Previous research has demonstrated that NPS signals can remain for several weeks even in the presence of index cases that are no longer contagious. Kim and colleagues discovered that the median interval between the onset of symptoms and viral clearance in COVID-19 hospitalized patients was 7 days. In our investigation, no patient had FMS for longer than 10 days after the onset of symptoms. T he FMS viral load was highest in patients with early disease (including nosocomial infected patients), and those with active respiratory symptoms at the time of sampling exhaled more virus than those who were asymptomatic.
Given that FMS likely collects a combination of aerosols and larger droplets, most likely from the oropharynx and lower respiratory tract, and depending on concurrent respiratory efforts, vocalization, and respiratory symptom severity, a higher viral load in those who coughed at the time of sampling may reflect this. Additionally, we did not note whether participants spoke during the sampling period, which could have had an impact on the viral load on the FMS.
All things considered, these findings imply that FMS viral load patterns emitted by people may be different from NPS. Future research will examine the connection between SARS-CoV-2 FMS output patterns and transmission to assess the usefulness of this method for identifying an individual's infectivity in comparison to other tests suggested for a similar purpose, such as the lateral flow assays.

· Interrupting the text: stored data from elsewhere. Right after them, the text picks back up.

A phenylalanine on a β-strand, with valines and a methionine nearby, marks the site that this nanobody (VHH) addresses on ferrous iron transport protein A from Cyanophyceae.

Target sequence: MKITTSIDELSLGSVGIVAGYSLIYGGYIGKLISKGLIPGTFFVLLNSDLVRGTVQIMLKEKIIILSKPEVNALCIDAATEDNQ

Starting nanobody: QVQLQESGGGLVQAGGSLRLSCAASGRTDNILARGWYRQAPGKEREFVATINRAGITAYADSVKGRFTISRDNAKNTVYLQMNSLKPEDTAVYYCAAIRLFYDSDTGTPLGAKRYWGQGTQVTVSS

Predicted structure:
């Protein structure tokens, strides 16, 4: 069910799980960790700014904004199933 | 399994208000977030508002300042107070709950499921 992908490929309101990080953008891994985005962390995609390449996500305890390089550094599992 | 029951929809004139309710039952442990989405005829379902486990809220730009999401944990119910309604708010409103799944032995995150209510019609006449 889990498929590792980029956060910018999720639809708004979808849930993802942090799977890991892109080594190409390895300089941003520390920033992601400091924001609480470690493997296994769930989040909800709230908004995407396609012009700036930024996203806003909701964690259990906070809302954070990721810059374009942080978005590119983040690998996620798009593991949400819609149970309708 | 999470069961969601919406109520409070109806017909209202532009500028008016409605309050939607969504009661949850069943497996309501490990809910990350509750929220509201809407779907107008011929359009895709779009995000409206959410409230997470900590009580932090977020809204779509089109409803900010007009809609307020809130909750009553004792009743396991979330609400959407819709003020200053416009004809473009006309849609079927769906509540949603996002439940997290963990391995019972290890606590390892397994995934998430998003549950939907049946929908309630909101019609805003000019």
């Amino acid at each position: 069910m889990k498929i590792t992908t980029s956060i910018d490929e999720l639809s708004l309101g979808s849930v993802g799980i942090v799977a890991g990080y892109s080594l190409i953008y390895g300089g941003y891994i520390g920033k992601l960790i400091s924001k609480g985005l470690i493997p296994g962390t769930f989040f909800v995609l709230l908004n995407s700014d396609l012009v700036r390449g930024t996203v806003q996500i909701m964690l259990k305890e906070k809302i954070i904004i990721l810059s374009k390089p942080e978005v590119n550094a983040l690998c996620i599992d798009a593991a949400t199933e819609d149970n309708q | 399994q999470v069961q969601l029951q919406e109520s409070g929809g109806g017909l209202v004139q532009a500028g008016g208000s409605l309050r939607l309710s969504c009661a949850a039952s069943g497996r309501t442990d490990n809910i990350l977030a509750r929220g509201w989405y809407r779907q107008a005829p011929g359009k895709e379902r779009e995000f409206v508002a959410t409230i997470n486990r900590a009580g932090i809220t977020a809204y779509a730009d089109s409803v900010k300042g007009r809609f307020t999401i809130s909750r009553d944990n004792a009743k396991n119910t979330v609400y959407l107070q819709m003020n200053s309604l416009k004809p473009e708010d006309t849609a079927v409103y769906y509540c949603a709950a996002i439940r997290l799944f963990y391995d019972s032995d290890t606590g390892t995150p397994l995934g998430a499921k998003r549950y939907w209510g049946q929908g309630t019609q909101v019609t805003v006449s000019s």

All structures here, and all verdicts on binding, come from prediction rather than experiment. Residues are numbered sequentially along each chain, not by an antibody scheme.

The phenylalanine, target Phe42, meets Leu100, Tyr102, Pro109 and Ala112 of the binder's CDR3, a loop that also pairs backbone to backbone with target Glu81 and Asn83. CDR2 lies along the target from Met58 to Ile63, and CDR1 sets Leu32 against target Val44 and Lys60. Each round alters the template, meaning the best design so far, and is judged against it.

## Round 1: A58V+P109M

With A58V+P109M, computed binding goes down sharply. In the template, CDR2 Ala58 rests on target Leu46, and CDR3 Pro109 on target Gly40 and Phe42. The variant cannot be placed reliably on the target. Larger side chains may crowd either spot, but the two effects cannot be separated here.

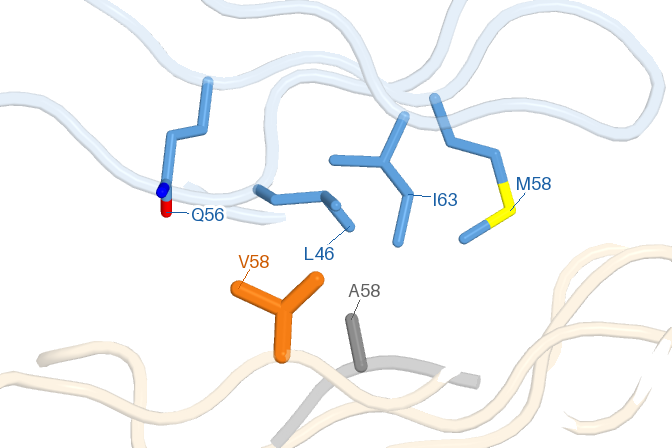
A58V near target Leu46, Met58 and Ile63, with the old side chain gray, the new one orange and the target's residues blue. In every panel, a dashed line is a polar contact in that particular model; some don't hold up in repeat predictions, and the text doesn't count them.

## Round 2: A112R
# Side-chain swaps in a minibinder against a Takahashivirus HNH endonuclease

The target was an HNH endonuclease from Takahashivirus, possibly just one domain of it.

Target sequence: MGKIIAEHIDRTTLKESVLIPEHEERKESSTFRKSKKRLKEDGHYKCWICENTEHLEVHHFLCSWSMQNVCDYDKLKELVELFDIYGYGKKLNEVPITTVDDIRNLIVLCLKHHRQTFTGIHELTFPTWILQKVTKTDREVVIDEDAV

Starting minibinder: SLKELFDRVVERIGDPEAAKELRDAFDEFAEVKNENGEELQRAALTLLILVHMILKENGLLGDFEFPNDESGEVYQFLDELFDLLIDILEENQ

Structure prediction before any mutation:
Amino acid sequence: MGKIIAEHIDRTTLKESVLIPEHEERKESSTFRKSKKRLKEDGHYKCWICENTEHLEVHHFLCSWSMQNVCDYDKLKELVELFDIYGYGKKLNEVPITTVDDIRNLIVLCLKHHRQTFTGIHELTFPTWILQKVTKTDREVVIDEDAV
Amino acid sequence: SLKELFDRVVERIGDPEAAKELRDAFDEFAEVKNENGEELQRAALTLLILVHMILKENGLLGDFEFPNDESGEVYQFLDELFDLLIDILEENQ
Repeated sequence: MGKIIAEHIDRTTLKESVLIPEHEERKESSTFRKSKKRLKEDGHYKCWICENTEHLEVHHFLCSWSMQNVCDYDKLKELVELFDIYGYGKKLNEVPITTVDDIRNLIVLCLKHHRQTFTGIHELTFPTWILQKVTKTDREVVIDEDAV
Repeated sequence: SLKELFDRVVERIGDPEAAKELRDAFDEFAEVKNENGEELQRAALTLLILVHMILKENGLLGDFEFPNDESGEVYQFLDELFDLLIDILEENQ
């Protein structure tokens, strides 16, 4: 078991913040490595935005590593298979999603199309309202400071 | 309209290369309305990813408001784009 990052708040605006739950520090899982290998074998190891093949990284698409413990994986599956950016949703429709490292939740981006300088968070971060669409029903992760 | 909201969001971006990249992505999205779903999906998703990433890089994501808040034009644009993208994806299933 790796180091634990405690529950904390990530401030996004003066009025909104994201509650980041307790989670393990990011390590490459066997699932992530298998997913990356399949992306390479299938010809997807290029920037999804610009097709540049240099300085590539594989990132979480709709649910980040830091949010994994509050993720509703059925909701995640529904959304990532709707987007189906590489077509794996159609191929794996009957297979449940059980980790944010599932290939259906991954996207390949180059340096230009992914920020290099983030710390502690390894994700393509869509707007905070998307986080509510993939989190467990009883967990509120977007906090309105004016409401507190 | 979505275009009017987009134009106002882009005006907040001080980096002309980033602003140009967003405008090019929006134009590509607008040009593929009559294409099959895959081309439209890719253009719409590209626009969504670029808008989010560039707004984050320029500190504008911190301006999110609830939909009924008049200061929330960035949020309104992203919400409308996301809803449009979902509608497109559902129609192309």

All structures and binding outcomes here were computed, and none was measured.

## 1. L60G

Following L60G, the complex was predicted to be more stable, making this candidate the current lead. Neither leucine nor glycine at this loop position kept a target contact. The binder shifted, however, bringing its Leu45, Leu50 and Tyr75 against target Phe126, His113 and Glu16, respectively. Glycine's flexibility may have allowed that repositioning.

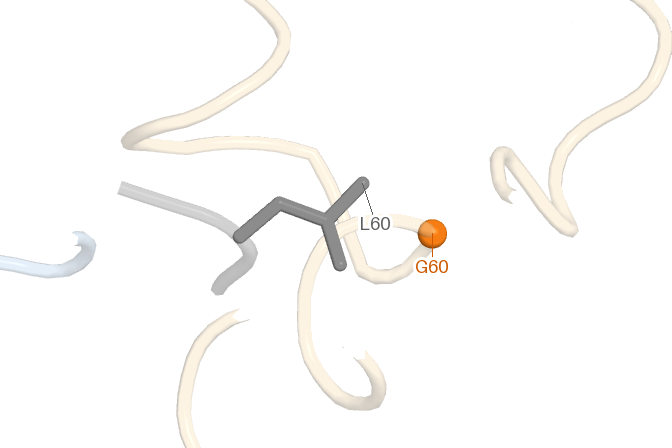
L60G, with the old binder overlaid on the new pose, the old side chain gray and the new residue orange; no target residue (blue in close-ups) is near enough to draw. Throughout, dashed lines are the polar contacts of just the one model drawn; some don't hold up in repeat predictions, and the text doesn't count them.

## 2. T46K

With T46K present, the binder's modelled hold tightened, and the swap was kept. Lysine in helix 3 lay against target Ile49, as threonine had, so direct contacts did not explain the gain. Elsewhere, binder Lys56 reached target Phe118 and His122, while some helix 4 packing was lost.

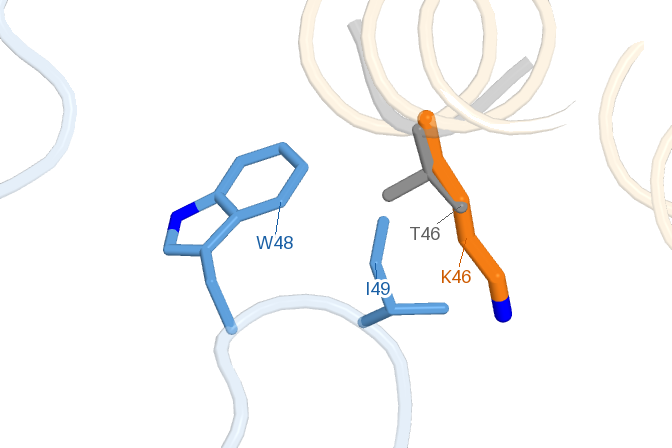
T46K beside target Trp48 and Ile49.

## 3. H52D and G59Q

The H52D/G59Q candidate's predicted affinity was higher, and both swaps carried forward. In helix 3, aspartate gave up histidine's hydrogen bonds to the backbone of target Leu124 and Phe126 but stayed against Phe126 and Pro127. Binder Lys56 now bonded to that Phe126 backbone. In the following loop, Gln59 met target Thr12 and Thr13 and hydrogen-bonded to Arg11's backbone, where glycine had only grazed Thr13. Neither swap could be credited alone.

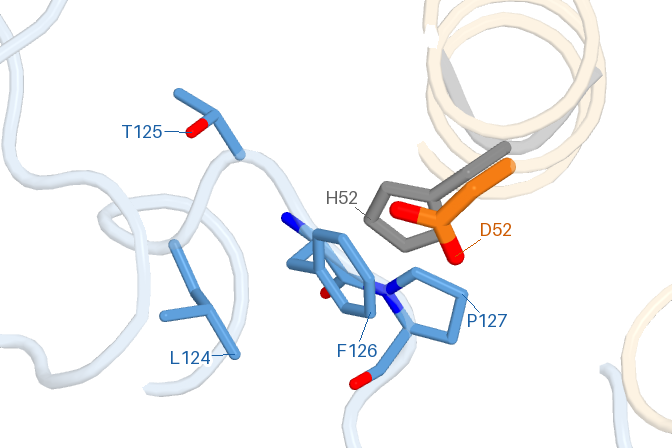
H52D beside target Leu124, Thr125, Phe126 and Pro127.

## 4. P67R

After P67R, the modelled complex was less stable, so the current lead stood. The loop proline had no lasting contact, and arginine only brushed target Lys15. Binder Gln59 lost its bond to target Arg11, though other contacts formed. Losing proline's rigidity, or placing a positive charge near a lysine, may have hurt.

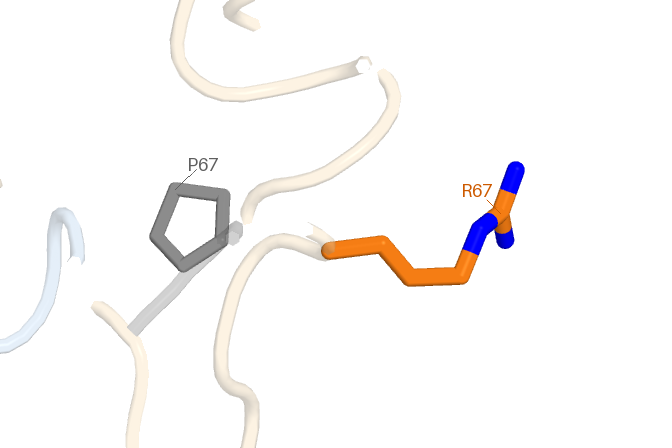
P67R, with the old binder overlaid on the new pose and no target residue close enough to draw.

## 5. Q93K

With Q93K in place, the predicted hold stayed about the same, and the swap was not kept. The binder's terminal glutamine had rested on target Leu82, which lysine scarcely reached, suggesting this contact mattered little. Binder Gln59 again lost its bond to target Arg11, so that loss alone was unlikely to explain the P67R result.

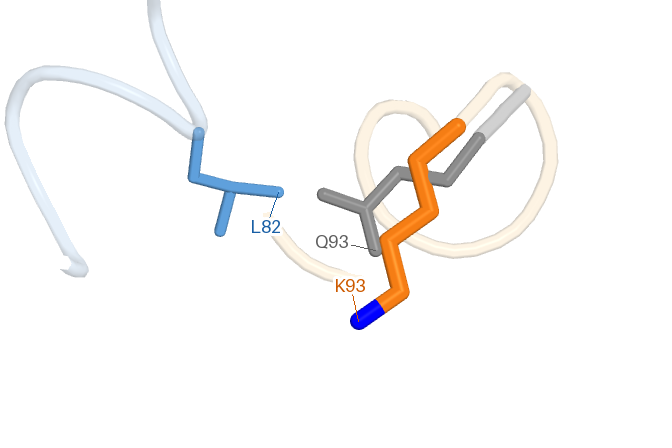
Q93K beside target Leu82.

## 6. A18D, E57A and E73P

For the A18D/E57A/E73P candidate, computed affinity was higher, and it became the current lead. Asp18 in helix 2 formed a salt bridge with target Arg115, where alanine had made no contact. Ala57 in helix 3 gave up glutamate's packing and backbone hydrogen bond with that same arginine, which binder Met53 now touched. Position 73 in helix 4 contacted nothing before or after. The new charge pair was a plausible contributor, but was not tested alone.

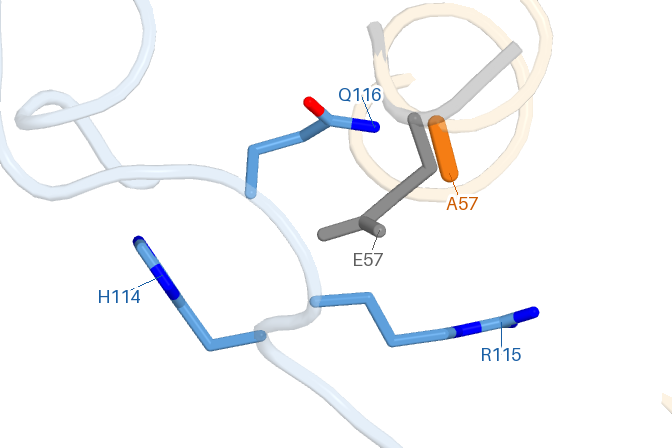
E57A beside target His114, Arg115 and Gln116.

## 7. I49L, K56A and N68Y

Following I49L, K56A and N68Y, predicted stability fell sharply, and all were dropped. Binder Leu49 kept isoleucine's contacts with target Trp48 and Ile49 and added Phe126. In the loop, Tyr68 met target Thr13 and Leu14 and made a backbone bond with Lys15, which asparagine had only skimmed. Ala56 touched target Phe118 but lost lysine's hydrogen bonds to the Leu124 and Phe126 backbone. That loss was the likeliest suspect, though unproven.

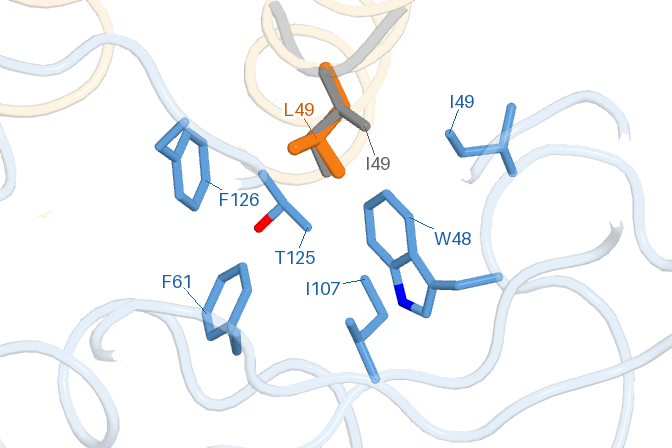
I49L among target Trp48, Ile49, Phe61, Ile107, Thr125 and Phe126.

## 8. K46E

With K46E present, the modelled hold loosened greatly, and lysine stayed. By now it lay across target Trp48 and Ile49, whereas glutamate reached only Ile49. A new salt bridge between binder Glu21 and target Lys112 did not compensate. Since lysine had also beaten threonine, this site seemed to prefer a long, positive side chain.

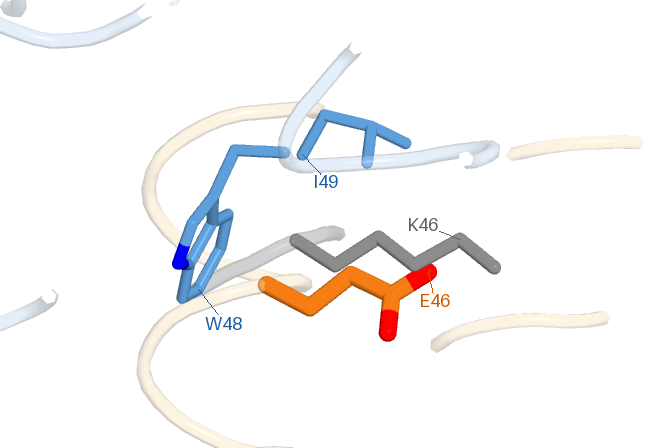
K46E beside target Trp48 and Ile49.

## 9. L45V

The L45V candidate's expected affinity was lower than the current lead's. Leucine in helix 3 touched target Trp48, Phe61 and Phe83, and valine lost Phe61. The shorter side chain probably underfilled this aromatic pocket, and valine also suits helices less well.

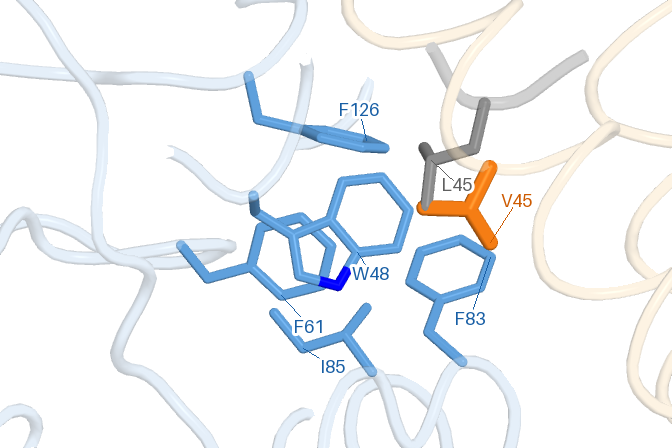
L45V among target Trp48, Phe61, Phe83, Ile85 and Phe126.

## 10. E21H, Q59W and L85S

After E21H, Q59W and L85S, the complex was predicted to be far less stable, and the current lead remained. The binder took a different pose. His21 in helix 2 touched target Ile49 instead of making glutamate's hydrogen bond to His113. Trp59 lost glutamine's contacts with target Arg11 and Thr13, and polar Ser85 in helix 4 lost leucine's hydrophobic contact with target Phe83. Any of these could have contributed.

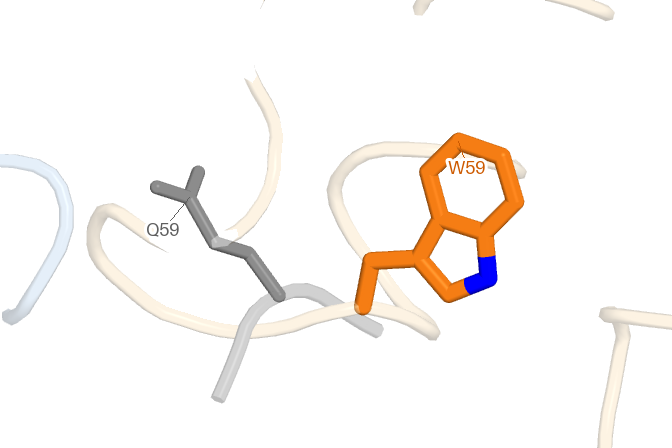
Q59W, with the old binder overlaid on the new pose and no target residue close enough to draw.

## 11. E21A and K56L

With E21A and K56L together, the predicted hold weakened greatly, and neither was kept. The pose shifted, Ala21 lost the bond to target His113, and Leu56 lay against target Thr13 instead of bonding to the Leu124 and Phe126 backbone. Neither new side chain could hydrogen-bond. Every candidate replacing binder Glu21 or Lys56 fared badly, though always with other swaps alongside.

Higher FMS viral loads, but not those discovered by NPS, were shown to be substantially correlated with both ISARIC mortality and deterioration scores in multivariable analyses.
The NPS viral load between people with mild, moderate, and severe illness shows little variation, according to other investigations. As the viral load transfers to the lower respiratory tract, NPSdetected viral loads in COVID-19 patients rapidly decline in the upper airways in those with increasing disease severity. Surfactant protein A, which we have previously found in FMS samples, suggests that FMS is likely to capture at least some of its material from the lower respiratory tract.
This characteristic offers a plausible explanation for why, in contrast to NPS, which does not have higher FMS viral loads found here are linked with higher ISARIC scores and subsequently predicted higher illness severity. Despite the need for bigger, more rigorously powered investigations, FMS may play a part in the early detection of those who are at risk of worsening, hospitalization, and mortality.
Face masks are frequently advised for preventing transmission from source patients, and as a result, society has come to accept them. Our approach is low-cost, straightforward, and simple to repeat. Infection control and the early start of life-saving therapy for those who arrive at the hospital could benefit from the potential detection of infected individuals or those who may go on to acquire the serious disease. For instance, as supplementary infection control measures, FMS might be given to patients in the waiting areas of emergency facilities, clinics, or offices, and the PVA strips could be taken out for normal processing in laboratories.
Finally, we propose a novel, clinically acceptable method for detecting and measuring breathed SARS-CoV-2 in hospitalized COVID-19 patients. Exhaled viral load, clinical presentation, and the is most contagious.